A spokeswoman for one of Scotland’s consumer organisations today called on the Police & Crown Office to be more pro-active in detecting criminal activity carried out by members of Scotland’s legal profession.

She said : “It is worthwhile noting in the case of solicitor Catriona Macfarlane the Scottish Solicitors Discipline Tribunal were fairly exact in their findings and the level of detail, but it appears the Police and the Crown Office, who must have been aware of what had been reported by the Law Society and the SSDT, and the reports in the media, still did nothing.”

She continued : “Just as much as the Law Society of Scotland and the SSDT have a duty to protect consumers from solicitors who damage their clients, there is a duty on the Crown to detect and prosecute any criminal activity on the part of a solicitor to protect the general public. Why therefore has no action been taken by the Crown Office on this case where, according to the SSDT’s findings it seems a theft had been committed and covered up by a solicitor who is still able to practice.”

MacAskill tight lippedJustice Secretary Kenny MacAskill – tight lipped & soft on crimes committed by solicitors. From cases reported to me in the past involving criminal actions reported to or detected by the Law Society during the course of their investigations, it is clear to me the Law Society has a policy of not reporting criminal activity by solicitors to the Police or the Crown Office, and there is ample evidence to suggest the Crown Office itself has no wish to prosecute lawyers for criminal actions in Scotland, as I revealed in an earlier article I wrote here : Justice Secretary ‘hush hush’ on criminal records of lawyers as Crown Office claims its too costly to keep details on legal profession’s crooks

Just to back that up once again, a client I know who reported his own solicitor to the Law Society of Scotland over fee irregularities and the misuse of his property titles claimed he had also tried to report the matter to the Police in his area but was told they did not want to become involved as the PF would probably do nothing.

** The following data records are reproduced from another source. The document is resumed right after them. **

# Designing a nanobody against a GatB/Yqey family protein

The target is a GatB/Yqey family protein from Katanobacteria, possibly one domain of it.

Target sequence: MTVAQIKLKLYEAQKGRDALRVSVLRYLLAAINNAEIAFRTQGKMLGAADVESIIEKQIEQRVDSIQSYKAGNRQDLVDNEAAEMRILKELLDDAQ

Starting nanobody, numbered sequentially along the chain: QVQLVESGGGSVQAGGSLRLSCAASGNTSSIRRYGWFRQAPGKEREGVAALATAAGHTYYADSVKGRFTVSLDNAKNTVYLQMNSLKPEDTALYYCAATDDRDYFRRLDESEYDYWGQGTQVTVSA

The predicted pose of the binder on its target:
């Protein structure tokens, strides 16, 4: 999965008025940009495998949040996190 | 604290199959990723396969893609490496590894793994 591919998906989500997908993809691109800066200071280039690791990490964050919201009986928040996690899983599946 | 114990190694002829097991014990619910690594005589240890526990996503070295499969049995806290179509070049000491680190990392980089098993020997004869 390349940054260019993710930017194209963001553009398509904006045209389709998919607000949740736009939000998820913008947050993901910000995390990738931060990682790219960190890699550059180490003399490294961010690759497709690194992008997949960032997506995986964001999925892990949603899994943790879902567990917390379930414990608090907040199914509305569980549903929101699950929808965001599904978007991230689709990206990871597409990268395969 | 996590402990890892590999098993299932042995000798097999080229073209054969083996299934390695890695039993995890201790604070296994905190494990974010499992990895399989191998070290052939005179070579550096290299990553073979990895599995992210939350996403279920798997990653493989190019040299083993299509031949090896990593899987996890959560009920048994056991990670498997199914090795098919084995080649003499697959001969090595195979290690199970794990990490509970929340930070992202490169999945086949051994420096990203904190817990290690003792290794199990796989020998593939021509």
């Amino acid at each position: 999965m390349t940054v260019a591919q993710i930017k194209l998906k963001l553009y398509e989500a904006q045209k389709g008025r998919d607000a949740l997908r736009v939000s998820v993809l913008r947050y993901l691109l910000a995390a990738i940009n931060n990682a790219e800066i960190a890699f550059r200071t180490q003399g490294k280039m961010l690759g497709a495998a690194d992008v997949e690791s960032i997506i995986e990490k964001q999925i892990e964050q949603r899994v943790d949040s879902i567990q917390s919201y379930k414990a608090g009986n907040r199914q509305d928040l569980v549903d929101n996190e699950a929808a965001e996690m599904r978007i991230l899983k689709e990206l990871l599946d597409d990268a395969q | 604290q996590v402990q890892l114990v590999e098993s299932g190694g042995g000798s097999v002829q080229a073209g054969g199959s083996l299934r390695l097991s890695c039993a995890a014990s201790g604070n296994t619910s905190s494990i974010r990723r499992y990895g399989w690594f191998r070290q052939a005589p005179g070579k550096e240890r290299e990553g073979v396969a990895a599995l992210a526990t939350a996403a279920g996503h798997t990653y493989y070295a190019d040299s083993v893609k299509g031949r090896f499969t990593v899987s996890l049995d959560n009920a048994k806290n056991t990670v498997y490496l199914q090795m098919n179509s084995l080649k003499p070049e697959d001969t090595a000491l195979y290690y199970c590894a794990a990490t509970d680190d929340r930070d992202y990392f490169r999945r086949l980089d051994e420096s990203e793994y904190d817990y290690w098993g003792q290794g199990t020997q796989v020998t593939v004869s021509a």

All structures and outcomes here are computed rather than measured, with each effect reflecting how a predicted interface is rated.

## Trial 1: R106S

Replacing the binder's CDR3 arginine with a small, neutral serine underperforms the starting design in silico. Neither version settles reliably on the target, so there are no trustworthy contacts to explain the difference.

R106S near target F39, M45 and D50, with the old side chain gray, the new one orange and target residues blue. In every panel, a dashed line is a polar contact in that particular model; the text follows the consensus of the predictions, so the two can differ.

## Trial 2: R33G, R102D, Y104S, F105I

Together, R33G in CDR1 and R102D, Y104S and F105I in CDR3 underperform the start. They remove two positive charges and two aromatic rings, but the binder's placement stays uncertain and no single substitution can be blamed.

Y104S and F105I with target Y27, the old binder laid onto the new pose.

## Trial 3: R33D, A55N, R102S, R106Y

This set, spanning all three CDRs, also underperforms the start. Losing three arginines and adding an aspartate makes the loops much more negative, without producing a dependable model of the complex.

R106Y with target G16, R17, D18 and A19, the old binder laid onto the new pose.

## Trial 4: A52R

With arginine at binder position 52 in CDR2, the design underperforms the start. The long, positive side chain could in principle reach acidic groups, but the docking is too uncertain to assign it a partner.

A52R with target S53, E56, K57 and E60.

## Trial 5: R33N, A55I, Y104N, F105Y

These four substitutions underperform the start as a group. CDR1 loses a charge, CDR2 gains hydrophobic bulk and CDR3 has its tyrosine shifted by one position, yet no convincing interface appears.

He said : “I complained to the Law Society about my solicitor sending me demands for work he had not done and also refusing to hand over my title deeds until I paid his bill. The Law Society looked at the complaint and my solicitor then claimed the bill was an error but we then found out he had used my house titles to get himself a loan at the bank.”

He continued : “I called the Police in and they said it was a civil matter and wanted the Law Society to clear it up but the Law Society did nothing other than wipe the false bill, the lawyer got away with what he did at the bank and it took me nearly a year to get my title deeds back. He should have been charged and sent to jail along with all those at the Law Society who covered it up.”

The Crown Office were challenged today on the Macfarlane case, and asked if they have any intention of directing the Police to conduct enquiries with a view to bringing charges against the individuals concerned. So far, no comment has been received from the Crown Office.